Ain’t Amazon Wonderful …

An L bracket fits on your camera and enables you to quickly fit it to a tripod in landscape or portrait orientation.  Without one switching between the two is a little tedious and in portrait mode the centre of gravity of the camera is not over the centre of the tripod. I decided to get one.

If you get one specific to your camera it doesn’t get in the way of changing the battery or attaching a cable release.  Let’s track one down. Got it and the link leads to Amazon.com …

$50 – that’s US of course and today that equals Au$70. Cool. Eligible for shipping to Australia it says. Done. But at the checkout some bad news. Only digital goods now ship to Oz. So let’s see what we can find on Amazon.com.au.

This one looks very similar …

… identical, in fact, except it costs more than three and a half times as much. Must be the GST.

The Rocks …

Isolated locations, slippery and uneven surfaces and the unpredictable nature of the ocean, makes rock fishing the most dangerous sport in Australia. In just eight years, between 1992 and 2000, 74 people drowned while rock fishing just in New South Wales and the numbers are consistently high right around the country.

Royal Life Saving Australia

Rock photography shares some of the same risks.

and, sadly, the very last photograph you will see from this particular camera …

The photographer escaped almost unscathed. I was fond of that camera.

With A Pencil …

… you can write flowery rubbish …

In an era of infinite screens, the humble pencil feels revolutionarily (sic) direct: It does exactly what it does, when it does it, right in front of you. Pencils eschew digital jujitsu. They are pure analog, absolute presence. They help to rescue us from oblivion. Think of how many of our finest motions disappear, untracked — how many eye blinks and toe twitches and secret glances vanish into nothing. And yet when you hold a pencil, your quietest little hand-dances are mapped exactly, from the loops and slashes to the final dot at the very end of a sentence.

and with a camera you can make the most amazing images. If you’ve ever used either do yourself a favour and have a look at the images of a pencil factory made by Christopher Payne (no doubt using digital jujitsu). The words are by John McPhee … they’re optional.

Just click <HERE>.

You can chew a pencil but can a pencil eschew anything at all? Is this the first recorded instance of anthropomorphism concerning pencils? What did the pencil think about that?

Buy the lens …?

Not long ago I managed to trim down the weight of my camera kit. The ever tightening stance of the airlines caused me concern. I even managed to get a lighter pair of binoculars. But …

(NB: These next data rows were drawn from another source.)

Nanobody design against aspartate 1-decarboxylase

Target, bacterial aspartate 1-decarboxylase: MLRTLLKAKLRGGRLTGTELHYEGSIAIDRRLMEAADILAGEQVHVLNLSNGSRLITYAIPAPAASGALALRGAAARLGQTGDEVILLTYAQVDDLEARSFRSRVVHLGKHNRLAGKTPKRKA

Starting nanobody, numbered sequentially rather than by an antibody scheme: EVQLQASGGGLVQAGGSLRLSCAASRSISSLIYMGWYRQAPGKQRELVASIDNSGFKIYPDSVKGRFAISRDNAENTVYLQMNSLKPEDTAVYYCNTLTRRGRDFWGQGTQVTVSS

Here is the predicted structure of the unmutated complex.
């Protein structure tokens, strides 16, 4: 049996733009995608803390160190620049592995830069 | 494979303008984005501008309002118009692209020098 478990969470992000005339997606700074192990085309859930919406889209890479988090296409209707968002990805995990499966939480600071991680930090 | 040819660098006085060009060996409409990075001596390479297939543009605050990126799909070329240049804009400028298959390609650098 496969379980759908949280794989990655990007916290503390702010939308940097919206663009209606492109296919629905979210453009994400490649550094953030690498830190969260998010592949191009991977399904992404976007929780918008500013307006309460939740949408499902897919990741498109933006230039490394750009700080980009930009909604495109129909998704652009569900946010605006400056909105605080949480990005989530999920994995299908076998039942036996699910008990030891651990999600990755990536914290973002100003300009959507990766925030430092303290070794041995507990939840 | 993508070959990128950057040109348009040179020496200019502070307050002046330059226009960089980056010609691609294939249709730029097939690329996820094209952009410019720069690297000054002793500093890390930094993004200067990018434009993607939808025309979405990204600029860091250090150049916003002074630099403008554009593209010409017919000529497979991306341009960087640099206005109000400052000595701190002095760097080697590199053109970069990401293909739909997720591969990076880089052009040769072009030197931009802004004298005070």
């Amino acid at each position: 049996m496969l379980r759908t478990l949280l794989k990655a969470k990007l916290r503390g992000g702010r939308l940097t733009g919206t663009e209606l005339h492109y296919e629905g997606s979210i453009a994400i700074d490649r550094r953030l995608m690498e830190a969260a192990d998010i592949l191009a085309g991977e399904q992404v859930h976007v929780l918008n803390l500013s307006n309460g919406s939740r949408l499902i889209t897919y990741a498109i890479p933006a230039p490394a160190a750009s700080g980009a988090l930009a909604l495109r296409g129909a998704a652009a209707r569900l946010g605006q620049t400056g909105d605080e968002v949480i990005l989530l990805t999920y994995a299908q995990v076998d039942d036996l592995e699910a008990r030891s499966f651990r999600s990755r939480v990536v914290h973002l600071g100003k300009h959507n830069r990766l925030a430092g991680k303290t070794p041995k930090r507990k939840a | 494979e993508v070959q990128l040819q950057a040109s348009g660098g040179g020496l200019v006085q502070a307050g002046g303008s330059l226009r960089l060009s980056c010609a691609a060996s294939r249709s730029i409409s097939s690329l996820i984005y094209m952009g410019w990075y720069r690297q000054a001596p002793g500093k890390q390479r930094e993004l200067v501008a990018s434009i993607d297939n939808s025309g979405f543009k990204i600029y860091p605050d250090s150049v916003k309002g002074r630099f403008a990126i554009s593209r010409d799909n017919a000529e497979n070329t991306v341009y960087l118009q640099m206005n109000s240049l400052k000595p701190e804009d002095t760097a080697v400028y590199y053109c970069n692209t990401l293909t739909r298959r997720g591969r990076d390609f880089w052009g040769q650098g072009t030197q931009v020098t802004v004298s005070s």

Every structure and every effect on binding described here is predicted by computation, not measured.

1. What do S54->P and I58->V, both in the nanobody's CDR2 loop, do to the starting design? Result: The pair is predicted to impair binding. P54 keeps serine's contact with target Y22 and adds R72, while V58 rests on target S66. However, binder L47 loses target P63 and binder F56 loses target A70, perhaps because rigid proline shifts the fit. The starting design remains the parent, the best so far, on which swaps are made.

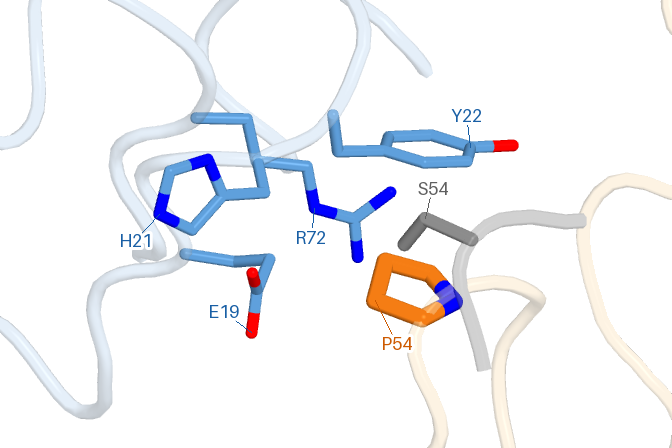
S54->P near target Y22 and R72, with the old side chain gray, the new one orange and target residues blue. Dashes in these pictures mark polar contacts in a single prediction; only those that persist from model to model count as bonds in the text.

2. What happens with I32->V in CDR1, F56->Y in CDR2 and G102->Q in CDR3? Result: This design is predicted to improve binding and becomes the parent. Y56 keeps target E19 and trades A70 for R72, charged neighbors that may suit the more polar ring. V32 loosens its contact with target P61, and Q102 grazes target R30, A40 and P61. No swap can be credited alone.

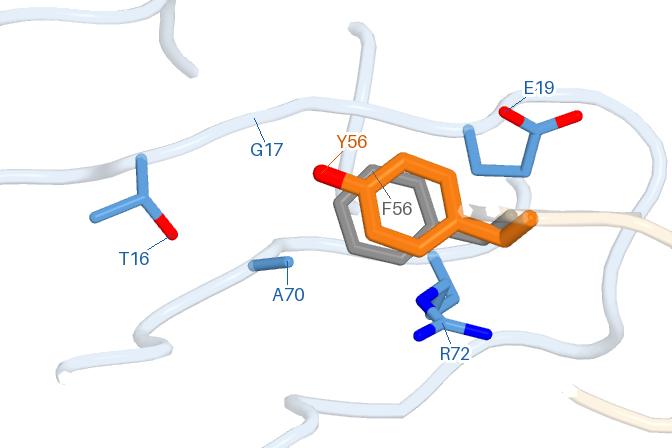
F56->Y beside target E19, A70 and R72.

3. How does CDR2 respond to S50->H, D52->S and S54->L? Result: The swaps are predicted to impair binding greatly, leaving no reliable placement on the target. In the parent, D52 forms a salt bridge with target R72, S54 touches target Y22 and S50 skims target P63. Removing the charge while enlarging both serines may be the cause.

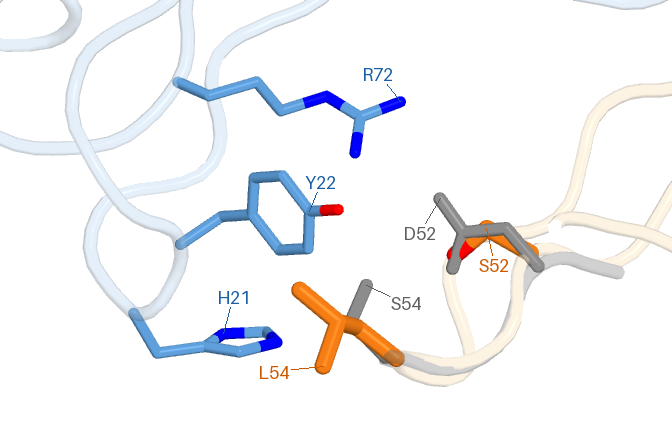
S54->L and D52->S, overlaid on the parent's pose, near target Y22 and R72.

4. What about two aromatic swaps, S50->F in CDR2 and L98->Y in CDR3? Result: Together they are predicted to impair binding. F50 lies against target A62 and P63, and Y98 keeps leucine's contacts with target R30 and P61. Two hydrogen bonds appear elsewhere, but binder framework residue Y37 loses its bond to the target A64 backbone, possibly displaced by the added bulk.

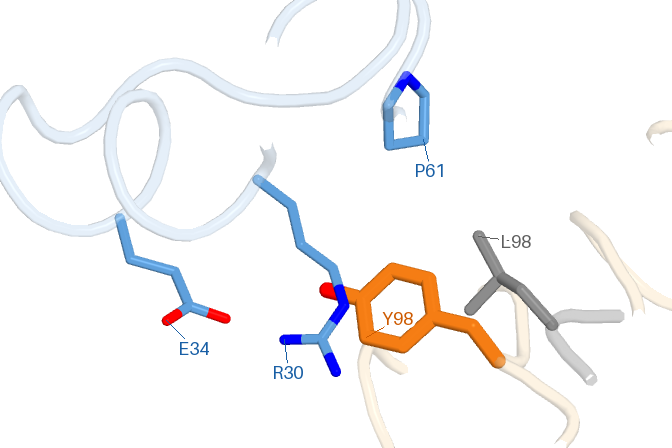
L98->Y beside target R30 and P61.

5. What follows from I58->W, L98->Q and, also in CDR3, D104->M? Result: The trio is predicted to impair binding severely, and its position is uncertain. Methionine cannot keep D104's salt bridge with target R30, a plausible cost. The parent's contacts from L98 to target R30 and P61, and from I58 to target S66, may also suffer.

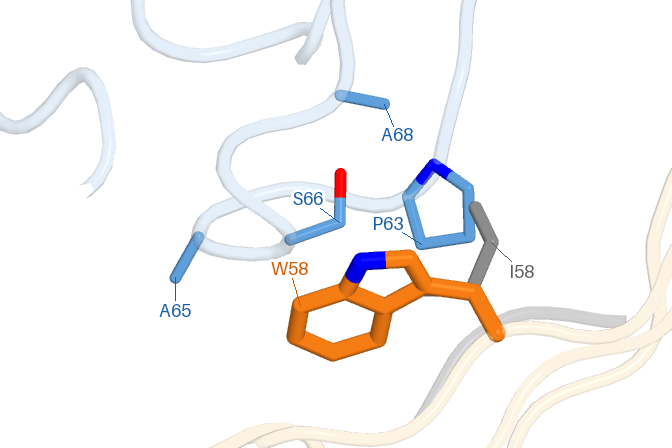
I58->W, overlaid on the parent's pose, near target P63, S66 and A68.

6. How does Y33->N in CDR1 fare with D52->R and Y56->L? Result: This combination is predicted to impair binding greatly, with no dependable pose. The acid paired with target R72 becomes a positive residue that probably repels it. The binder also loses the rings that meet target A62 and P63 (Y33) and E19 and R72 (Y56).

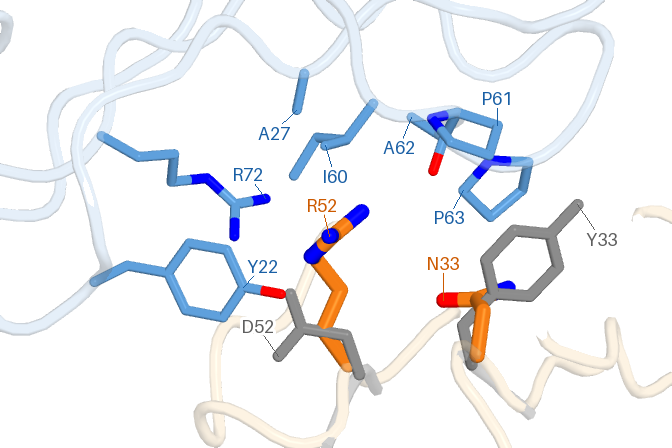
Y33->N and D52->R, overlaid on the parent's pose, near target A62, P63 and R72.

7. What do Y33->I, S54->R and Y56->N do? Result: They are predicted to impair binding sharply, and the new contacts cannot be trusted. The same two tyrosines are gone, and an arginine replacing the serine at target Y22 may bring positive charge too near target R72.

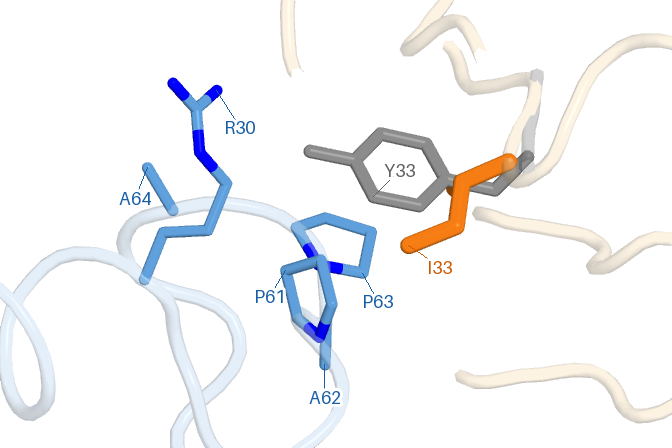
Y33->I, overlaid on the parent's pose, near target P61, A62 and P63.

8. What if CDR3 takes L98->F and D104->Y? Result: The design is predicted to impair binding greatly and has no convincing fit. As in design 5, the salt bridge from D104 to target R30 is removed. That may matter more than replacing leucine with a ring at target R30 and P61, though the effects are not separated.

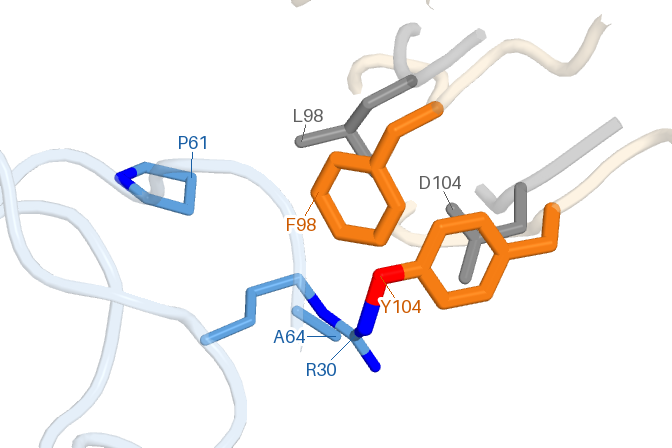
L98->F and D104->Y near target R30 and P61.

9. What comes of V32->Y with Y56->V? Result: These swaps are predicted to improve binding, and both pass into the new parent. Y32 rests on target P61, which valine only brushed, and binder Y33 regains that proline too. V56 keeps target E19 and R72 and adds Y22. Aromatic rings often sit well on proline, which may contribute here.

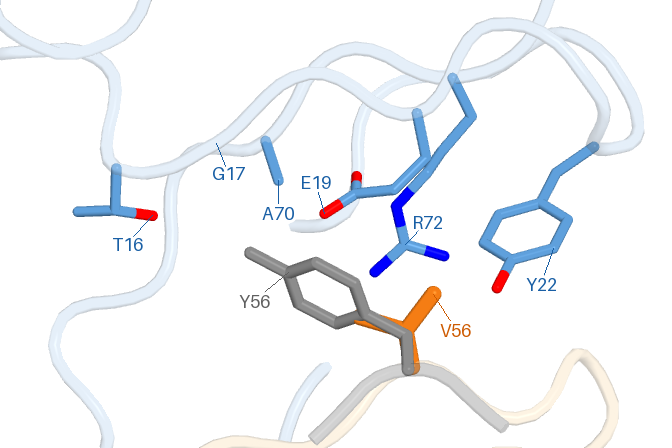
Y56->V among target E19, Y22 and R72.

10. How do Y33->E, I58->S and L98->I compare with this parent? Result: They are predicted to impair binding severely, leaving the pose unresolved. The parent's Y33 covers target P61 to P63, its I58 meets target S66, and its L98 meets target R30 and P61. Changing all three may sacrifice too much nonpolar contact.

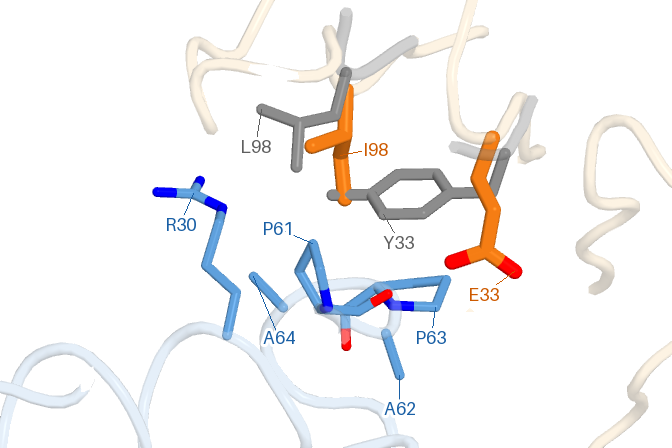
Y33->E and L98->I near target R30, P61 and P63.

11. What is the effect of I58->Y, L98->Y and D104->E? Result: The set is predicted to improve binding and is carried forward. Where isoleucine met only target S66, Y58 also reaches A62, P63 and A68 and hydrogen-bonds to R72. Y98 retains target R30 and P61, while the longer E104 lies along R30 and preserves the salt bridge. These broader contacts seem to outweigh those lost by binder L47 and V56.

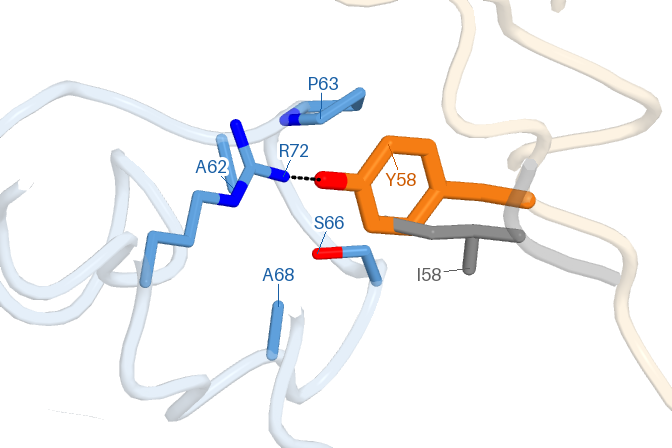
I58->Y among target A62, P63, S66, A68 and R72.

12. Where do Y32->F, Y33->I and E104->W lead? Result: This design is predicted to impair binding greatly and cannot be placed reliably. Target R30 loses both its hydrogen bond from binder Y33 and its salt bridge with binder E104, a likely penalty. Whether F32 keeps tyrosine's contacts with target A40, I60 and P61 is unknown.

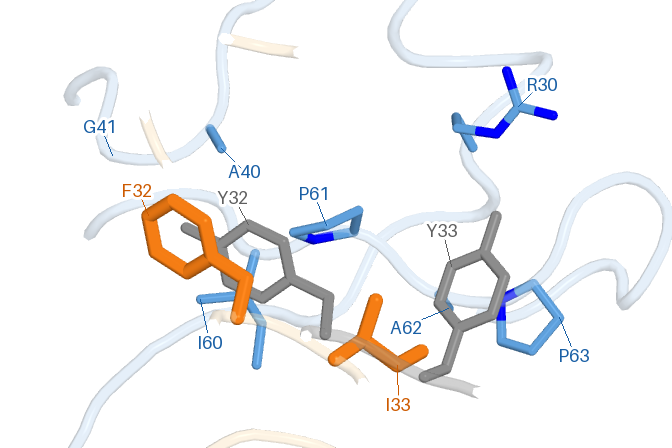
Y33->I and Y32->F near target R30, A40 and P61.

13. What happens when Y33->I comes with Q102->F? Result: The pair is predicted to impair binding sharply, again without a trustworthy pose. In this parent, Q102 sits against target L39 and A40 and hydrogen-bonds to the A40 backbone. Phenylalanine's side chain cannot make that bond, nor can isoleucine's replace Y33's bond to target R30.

Inevitably the weight has crept up again. I currently carry two cameras when I travel, one for landscape and time-lapse, a Lumix GH4, and a Cannon 7d mark ll with a telephoto for wildlife. At home I leave a full frame Sony with a nice macro lens. Of course none of them talk to each other, three different sensor sizes, incompatible lenses. Why? Because no one just buys a whole kit in one go and times change.

I’m thinking ahead to another big trip. Do I buy a bunch of lenses for just one of my much-loved cameras? What happens if it fails in the time I’m away? It is so hard but fortunately there is a flow chart …

It doesn’t solve the problem but it does amuse you while you ponder.

Low Tide …

There’s about 25 km of beach running from Gantheaume Point north to Willie Creek. This is Cable Beach, sun, surf, camels, tourists, very popular. But the further north you get the fewer people you encounter. The numbers would drop off faster if driving on the beach was forbidden, sadly it is permitted. There is some debate as to whether a full-time or part-time four-wheel drive is better on the beach. Personally, I think the best car for the purpose is somebody else’s car.

About 13 km up the beach from the Cable Beach Resort, or 25 km by road, is the suburb I know as Coconut Well, officially Waterbank. If you have a spare three or four million you can buy a nice home here. It won’t have mains electricity or town water but it will have a nice view.

At low tide there are some rocks exposed that are interesting to poke around in. Fish dart around in the tidal pools. There will be some migratory shorebirds about and perhaps a Frigatebird will fly over and if you’re really lucky you may see a Beach Stone-curlew …

Silver Gull
Beach Stone-curlew

The photo at the top is of an Eastern Reef Egret hunting through the pools. They often stand motionless, sometimes with their wings out to create some enticing shade. When a morsel presents itself the neck uncoils like a spring.